Mesozoic intraplate magmatism in the eastern Massachusetts Avalon terrane is represented by over 100 northeast trending dolerite dikes that intrude the Silurian Cape Ann Plutonic Complex (CAPC) and Neoproterozoic sedimentary, volcanic, and calc-alkaline granitoid rocks. Geochronological data are sparse, but the dikes are inferred to be of Triassic age. Olivine and plagioclase are the common phenocryst phases, and the groundmass consists of plagioclase, pyroxene, and opaque minerals. Deuteric alteration of plagioclase and pyroxene is common. Major and trace element data were obtained for 28 dikes using energy dispersive X-ray fluorescence (EDXRF), wavelength dispersive X-ray fluorescence (WDXRF), and Instrumental Neutron Activation Analysis (INAA).

Chemically the dikes can be divided into two groups: silica undersaturated and silica saturated to silica oversaturated. Thermodynamic modeling using PELE shows that the dike temperatures at time of intrusion were on the order of 1200^oC and that olivine and/or plagioclase were the liquidus phases. During fractional crystallization the undersaturated magmas would ultimately crystallize nepheline while the saturated magmas would crystallize quartz. Trace element data demonstrates that olivine and pyroxene fractionation was important and that minor plagioclase fractionation or accumulation occurred.
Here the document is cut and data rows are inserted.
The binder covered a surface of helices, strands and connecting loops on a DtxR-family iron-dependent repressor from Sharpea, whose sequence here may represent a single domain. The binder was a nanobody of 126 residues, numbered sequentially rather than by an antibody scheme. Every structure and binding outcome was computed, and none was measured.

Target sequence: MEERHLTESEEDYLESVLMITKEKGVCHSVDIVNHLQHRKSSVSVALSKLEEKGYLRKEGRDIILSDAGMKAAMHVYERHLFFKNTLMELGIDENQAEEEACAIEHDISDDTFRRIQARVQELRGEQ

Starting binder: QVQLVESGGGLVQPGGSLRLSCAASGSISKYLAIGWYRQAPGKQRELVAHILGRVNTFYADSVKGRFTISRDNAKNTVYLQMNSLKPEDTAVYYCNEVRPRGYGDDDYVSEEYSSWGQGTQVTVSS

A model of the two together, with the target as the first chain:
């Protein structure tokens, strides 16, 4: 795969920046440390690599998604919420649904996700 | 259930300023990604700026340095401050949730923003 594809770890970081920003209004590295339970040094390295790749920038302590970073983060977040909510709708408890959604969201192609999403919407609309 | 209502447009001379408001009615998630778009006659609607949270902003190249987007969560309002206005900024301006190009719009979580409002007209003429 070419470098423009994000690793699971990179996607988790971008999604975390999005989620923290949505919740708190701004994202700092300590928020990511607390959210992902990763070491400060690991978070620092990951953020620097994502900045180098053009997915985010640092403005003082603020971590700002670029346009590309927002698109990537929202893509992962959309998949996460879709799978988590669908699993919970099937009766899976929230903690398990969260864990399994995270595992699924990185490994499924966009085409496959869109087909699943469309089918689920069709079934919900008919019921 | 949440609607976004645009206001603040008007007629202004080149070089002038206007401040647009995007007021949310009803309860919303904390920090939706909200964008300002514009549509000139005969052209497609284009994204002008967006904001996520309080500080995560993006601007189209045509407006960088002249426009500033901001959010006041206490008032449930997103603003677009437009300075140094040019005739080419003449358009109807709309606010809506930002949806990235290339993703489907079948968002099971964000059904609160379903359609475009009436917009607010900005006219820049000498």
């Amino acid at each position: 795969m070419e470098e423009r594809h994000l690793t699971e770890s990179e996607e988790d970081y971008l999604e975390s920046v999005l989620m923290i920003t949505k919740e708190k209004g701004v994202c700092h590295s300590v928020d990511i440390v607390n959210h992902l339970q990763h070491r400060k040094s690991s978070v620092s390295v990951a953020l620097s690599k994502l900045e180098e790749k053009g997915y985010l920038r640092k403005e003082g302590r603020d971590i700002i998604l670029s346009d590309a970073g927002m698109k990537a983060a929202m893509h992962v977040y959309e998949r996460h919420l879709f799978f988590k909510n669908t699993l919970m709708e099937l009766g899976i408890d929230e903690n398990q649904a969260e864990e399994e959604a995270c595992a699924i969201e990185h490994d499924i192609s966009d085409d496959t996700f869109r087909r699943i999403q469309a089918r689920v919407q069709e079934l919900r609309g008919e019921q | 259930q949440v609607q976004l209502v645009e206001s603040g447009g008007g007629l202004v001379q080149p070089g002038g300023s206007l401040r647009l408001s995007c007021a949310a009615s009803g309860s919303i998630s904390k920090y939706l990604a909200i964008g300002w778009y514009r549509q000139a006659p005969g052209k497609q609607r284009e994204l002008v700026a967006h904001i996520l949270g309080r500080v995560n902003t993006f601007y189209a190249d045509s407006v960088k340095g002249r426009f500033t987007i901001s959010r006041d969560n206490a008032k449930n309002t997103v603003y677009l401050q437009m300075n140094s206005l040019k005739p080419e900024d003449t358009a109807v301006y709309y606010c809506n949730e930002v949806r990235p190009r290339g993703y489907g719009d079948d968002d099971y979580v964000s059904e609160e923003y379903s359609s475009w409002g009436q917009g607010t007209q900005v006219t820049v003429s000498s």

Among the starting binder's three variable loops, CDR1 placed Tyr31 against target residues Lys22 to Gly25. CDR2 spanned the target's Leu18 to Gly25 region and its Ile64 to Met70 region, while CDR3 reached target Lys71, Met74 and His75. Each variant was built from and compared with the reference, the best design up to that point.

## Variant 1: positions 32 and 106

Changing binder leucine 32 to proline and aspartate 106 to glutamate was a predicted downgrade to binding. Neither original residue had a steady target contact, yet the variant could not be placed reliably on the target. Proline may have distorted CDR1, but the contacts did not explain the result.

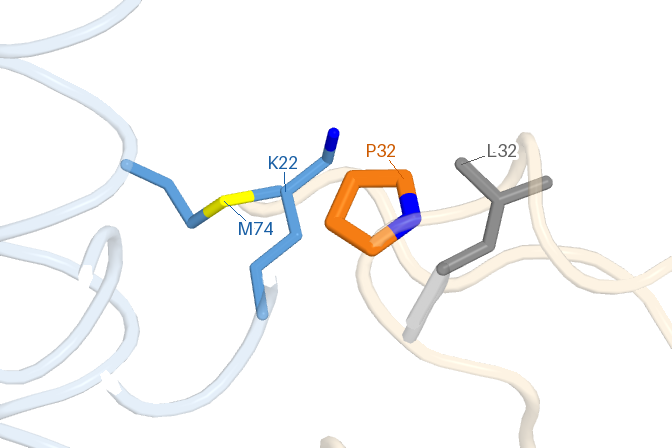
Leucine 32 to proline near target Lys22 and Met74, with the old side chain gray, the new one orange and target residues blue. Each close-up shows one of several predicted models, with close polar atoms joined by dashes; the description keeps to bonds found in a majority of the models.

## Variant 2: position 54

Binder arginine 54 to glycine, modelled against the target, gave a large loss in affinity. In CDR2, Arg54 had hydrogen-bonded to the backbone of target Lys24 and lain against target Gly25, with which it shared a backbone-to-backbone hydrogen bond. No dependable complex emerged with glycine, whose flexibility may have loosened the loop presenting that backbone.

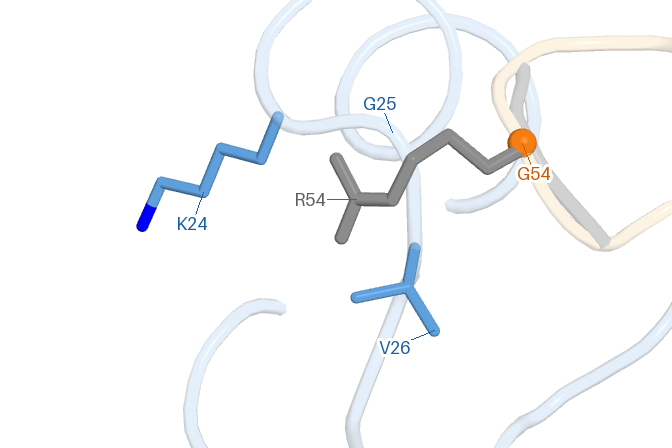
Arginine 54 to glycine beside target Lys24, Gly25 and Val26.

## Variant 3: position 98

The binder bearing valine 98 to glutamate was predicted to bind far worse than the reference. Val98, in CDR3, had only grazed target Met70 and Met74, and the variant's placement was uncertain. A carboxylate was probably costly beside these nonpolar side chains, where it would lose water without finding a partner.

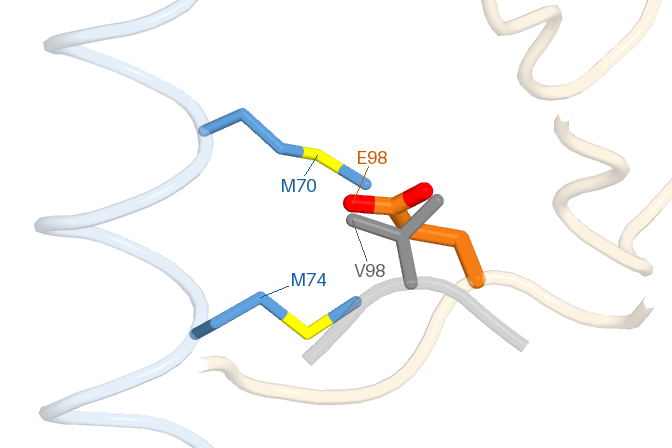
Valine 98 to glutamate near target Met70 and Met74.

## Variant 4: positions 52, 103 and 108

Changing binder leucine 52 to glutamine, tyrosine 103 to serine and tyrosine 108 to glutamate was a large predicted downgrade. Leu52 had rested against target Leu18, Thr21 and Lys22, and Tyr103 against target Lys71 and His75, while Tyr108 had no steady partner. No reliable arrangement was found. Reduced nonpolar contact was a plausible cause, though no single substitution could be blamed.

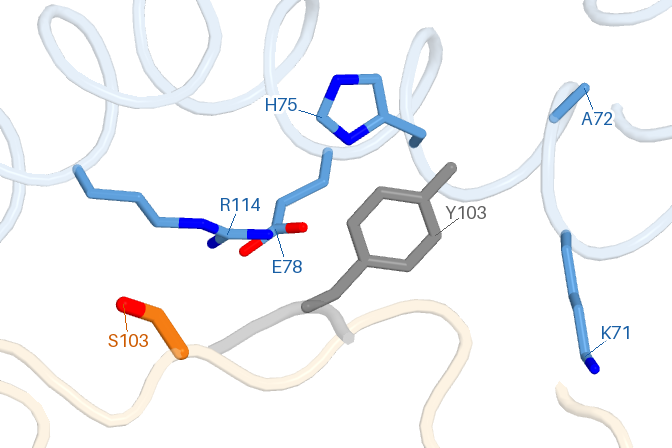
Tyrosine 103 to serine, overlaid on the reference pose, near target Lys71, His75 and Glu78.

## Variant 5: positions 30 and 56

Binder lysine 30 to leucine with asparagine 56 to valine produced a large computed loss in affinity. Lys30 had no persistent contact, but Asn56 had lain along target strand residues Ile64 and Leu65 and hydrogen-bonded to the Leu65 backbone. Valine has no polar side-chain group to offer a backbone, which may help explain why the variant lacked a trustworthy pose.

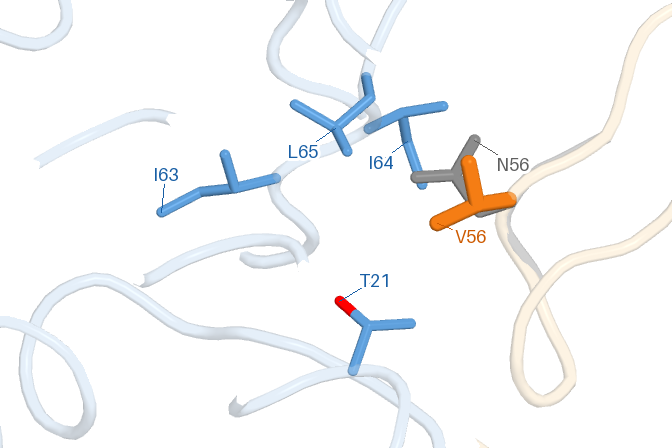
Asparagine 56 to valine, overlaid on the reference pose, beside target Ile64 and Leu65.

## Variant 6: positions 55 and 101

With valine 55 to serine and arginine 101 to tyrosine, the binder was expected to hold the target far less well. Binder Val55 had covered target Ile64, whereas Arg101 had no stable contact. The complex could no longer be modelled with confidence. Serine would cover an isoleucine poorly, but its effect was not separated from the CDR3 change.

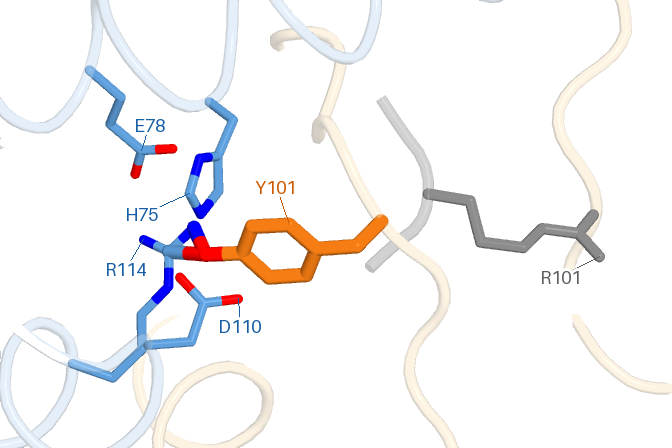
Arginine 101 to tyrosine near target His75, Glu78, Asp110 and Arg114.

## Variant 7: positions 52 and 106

On standard elemental discriminant diagrams the Cape Ann dikes show characteristics of both OIB and EMORB sources and plot in within plate fields on various tectonic discriminant diagrams. The dike chemistry is distinctly different from that of other Mesozoic dikes and intrusions in New England. This suggests that the dikes were derived from a distinct subcontinental lithospheric source. Reverse modeling indicates that the Cape Ann dike magmas formed over a wide range of temperatures (1450 to 1775 °C) and pressures (2.1 GPa to 5.7 GPa) which are typical of intraplate magmatism.